____ Excerpted records

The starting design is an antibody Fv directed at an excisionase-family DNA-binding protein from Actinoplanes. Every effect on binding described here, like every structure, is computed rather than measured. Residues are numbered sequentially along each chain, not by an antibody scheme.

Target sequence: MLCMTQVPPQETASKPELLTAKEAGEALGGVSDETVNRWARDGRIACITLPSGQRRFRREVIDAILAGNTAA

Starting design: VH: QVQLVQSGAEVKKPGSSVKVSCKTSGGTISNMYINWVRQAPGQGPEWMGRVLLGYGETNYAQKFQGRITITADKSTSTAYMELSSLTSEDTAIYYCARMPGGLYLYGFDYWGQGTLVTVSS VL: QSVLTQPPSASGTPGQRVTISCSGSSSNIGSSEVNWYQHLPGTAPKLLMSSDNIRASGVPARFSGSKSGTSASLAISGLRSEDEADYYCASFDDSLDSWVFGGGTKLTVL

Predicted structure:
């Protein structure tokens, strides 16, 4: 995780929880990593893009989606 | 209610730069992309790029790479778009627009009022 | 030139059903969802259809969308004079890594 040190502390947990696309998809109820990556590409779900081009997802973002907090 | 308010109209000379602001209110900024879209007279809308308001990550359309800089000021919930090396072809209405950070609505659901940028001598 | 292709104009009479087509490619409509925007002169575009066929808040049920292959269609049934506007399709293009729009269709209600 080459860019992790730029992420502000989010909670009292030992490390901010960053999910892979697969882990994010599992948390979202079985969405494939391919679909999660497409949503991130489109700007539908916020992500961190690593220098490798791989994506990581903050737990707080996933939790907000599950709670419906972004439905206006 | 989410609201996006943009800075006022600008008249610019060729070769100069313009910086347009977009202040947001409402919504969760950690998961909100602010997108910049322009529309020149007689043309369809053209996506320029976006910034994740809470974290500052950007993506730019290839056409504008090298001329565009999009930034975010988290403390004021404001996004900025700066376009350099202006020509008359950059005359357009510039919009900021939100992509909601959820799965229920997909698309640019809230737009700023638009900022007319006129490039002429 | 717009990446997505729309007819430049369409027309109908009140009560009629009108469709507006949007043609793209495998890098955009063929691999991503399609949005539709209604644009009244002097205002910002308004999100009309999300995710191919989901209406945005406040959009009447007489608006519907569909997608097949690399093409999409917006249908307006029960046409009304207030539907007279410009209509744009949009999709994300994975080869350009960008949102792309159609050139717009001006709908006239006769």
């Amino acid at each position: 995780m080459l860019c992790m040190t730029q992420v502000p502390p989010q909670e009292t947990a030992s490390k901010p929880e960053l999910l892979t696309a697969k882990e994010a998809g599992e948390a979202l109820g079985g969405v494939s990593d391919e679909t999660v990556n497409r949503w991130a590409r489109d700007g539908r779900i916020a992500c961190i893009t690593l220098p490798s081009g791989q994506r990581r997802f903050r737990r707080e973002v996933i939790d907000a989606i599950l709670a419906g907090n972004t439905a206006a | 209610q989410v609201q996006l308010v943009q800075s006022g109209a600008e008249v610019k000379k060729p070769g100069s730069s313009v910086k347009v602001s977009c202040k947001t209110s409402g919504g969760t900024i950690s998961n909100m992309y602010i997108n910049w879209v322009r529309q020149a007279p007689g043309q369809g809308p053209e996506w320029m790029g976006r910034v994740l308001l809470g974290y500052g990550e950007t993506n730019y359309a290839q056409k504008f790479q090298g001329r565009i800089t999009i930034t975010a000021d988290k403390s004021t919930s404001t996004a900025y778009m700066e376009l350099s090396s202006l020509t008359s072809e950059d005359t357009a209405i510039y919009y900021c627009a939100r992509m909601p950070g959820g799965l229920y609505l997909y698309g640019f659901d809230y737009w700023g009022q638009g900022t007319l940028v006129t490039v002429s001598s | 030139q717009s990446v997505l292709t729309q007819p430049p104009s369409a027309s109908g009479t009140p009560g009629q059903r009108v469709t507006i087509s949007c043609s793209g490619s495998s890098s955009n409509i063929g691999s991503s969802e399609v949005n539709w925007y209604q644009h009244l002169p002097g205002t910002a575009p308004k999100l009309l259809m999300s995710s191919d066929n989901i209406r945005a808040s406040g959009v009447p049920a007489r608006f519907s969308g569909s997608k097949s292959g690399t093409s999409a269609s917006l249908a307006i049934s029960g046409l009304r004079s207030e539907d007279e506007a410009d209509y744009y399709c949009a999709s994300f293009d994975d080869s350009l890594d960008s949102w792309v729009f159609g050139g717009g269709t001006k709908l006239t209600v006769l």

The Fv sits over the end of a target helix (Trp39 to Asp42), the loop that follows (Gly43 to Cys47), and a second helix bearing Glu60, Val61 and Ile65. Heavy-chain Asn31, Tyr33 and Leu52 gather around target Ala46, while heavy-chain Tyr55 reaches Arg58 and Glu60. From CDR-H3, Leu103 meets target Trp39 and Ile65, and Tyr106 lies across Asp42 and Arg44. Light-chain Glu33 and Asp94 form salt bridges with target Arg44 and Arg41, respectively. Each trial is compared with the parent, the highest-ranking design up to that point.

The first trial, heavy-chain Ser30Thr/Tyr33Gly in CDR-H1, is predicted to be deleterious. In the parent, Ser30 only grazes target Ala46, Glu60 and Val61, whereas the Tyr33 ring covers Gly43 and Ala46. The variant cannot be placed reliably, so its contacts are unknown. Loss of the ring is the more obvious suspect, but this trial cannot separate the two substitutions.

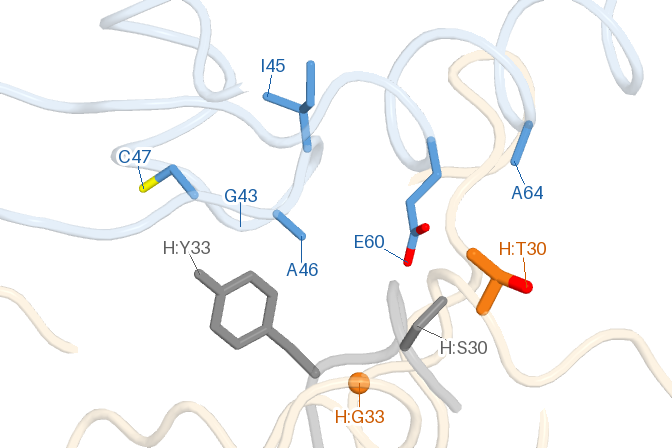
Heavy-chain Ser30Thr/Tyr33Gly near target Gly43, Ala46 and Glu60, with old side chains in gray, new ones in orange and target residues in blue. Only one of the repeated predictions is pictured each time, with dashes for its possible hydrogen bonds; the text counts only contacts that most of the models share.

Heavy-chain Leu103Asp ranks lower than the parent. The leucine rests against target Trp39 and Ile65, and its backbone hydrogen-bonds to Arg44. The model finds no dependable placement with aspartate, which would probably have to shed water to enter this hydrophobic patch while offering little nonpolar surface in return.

________

# Action item
Reproduce the listing exactly. Do not include its images.

# Problem solution
The starting design is an antibody Fv directed at an excisionase-family DNA-binding protein from Actinoplanes. Every effect on binding described here, like every structure, is computed rather than measured. Residues are numbered sequentially along each chain, not by an antibody scheme.

Target sequence: MLCMTQVPPQETASKPELLTAKEAGEALGGVSDETVNRWARDGRIACITLPSGQRRFRREVIDAILAGNTAA

Starting design: VH: QVQLVQSGAEVKKPGSSVKVSCKTSGGTISNMYINWVRQAPGQGPEWMGRVLLGYGETNYAQKFQGRITITADKSTSTAYMELSSLTSEDTAIYYCARMPGGLYLYGFDYWGQGTLVTVSS VL: QSVLTQPPSASGTPGQRVTISCSGSSSNIGSSEVNWYQHLPGTAPKLLMSSDNIRASGVPARFSGSKSGTSASLAISGLRSEDEADYYCASFDDSLDSWVFGGGTKLTVL

Predicted structure:
């Protein structure tokens, strides 16, 4: 995780929880990593893009989606 | 209610730069992309790029790479778009627009009022 | 030139059903969802259809969308004079890594 040190502390947990696309998809109820990556590409779900081009997802973002907090 | 308010109209000379602001209110900024879209007279809308308001990550359309800089000021919930090396072809209405950070609505659901940028001598 | 292709104009009479087509490619409509925007002169575009066929808040049920292959269609049934506007399709293009729009269709209600 080459860019992790730029992420502000989010909670009292030992490390901010960053999910892979697969882990994010599992948390979202079985969405494939391919679909999660497409949503991130489109700007539908916020992500961190690593220098490798791989994506990581903050737990707080996933939790907000599950709670419906972004439905206006 | 989410609201996006943009800075006022600008008249610019060729070769100069313009910086347009977009202040947001409402919504969760950690998961909100602010997108910049322009529309020149007689043309369809053209996506320029976006910034994740809470974290500052950007993506730019290839056409504008090298001329565009999009930034975010988290403390004021404001996004900025700066376009350099202006020509008359950059005359357009510039919009900021939100992509909601959820799965229920997909698309640019809230737009700023638009900022007319006129490039002429 | 717009990446997505729309007819430049369409027309109908009140009560009629009108469709507006949007043609793209495998890098955009063929691999991503399609949005539709209604644009009244002097205002910002308004999100009309999300995710191919989901209406945005406040959009009447007489608006519907569909997608097949690399093409999409917006249908307006029960046409009304207030539907007279410009209509744009949009999709994300994975080869350009960008949102792309159609050139717009001006709908006239006769």
């Amino acid at each position: 995780m080459l860019c992790m040190t730029q992420v502000p502390p989010q909670e009292t947990a030992s490390k901010p929880e960053l999910l892979t696309a697969k882990e994010a998809g599992e948390a979202l109820g079985g969405v494939s990593d391919e679909t999660v990556n497409r949503w991130a590409r489109d700007g539908r779900i916020a992500c961190i893009t690593l220098p490798s081009g791989q994506r990581r997802f903050r737990r707080e973002v996933i939790d907000a989606i599950l709670a419906g907090n972004t439905a206006a | 209610q989410v609201q996006l308010v943009q800075s006022g109209a600008e008249v610019k000379k060729p070769g100069s730069s313009v910086k347009v602001s977009c202040k947001t209110s409402g919504g969760t900024i950690s998961n909100m992309y602010i997108n910049w879209v322009r529309q020149a007279p007689g043309q369809g809308p053209e996506w320029m790029g976006r910034v994740l308001l809470g974290y500052g990550e950007t993506n730019y359309a290839q056409k504008f790479q090298g001329r565009i800089t999009i930034t975010a000021d988290k403390s004021t919930s404001t996004a900025y778009m700066e376009l350099s090396s202006l020509t008359s072809e950059d005359t357009a209405i510039y919009y900021c627009a939100r992509m909601p950070g959820g799965l229920y609505l997909y698309g640019f659901d809230y737009w700023g009022q638009g900022t007319l940028v006129t490039v002429s001598s | 030139q717009s990446v997505l292709t729309q007819p430049p104009s369409a027309s109908g009479t009140p009560g009629q059903r009108v469709t507006i087509s949007c043609s793209g490619s495998s890098s955009n409509i063929g691999s991503s969802e399609v949005n539709w925007y209604q644009h009244l002169p002097g205002t910002a575009p308004k999100l009309l259809m999300s995710s191919d066929n989901i209406r945005a808040s406040g959009v009447p049920a007489r608006f519907s969308g569909s997608k097949s292959g690399t093409s999409a269609s917006l249908a307006i049934s029960g046409l009304r004079s207030e539907d007279e506007a410009d209509y744009y399709c949009a999709s994300f293009d994975d080869s350009l890594d960008s949102w792309v729009f159609g050139g717009g269709t001006k709908l006239t209600v006769l």

The Fv sits over the end of a target helix (Trp39 to Asp42), the loop that follows (Gly43 to Cys47), and a second helix bearing Glu60, Val61 and Ile65. Heavy-chain Asn31, Tyr33 and Leu52 gather around target Ala46, while heavy-chain Tyr55 reaches Arg58 and Glu60. From CDR-H3, Leu103 meets target Trp39 and Ile65, and Tyr106 lies across Asp42 and Arg44. Light-chain Glu33 and Asp94 form salt bridges with target Arg44 and Arg41, respectively. Each trial is compared with the parent, the highest-ranking design up to that point.

The first trial, heavy-chain Ser30Thr/Tyr33Gly in CDR-H1, is predicted to be deleterious. In the parent, Ser30 only grazes target Ala46, Glu60 and Val61, whereas the Tyr33 ring covers Gly43 and Ala46. The variant cannot be placed reliably, so its contacts are unknown. Loss of the ring is the more obvious suspect, but this trial cannot separate the two substitutions.

Heavy-chain Ser30Thr/Tyr33Gly near target Gly43, Ala46 and Glu60, with old side chains in gray, new ones in orange and target residues in blue. Only one of the repeated predictions is pictured each time, with dashes for its possible hydrogen bonds; the text counts only contacts that most of the models share.

Heavy-chain Leu103Asp ranks lower than the parent. The leucine rests against target Trp39 and Ile65, and its backbone hydrogen-bonds to Arg44. The model finds no dependable placement with aspartate, which would probably have to shed water to enter this hydrophobic patch while offering little nonpolar surface in return.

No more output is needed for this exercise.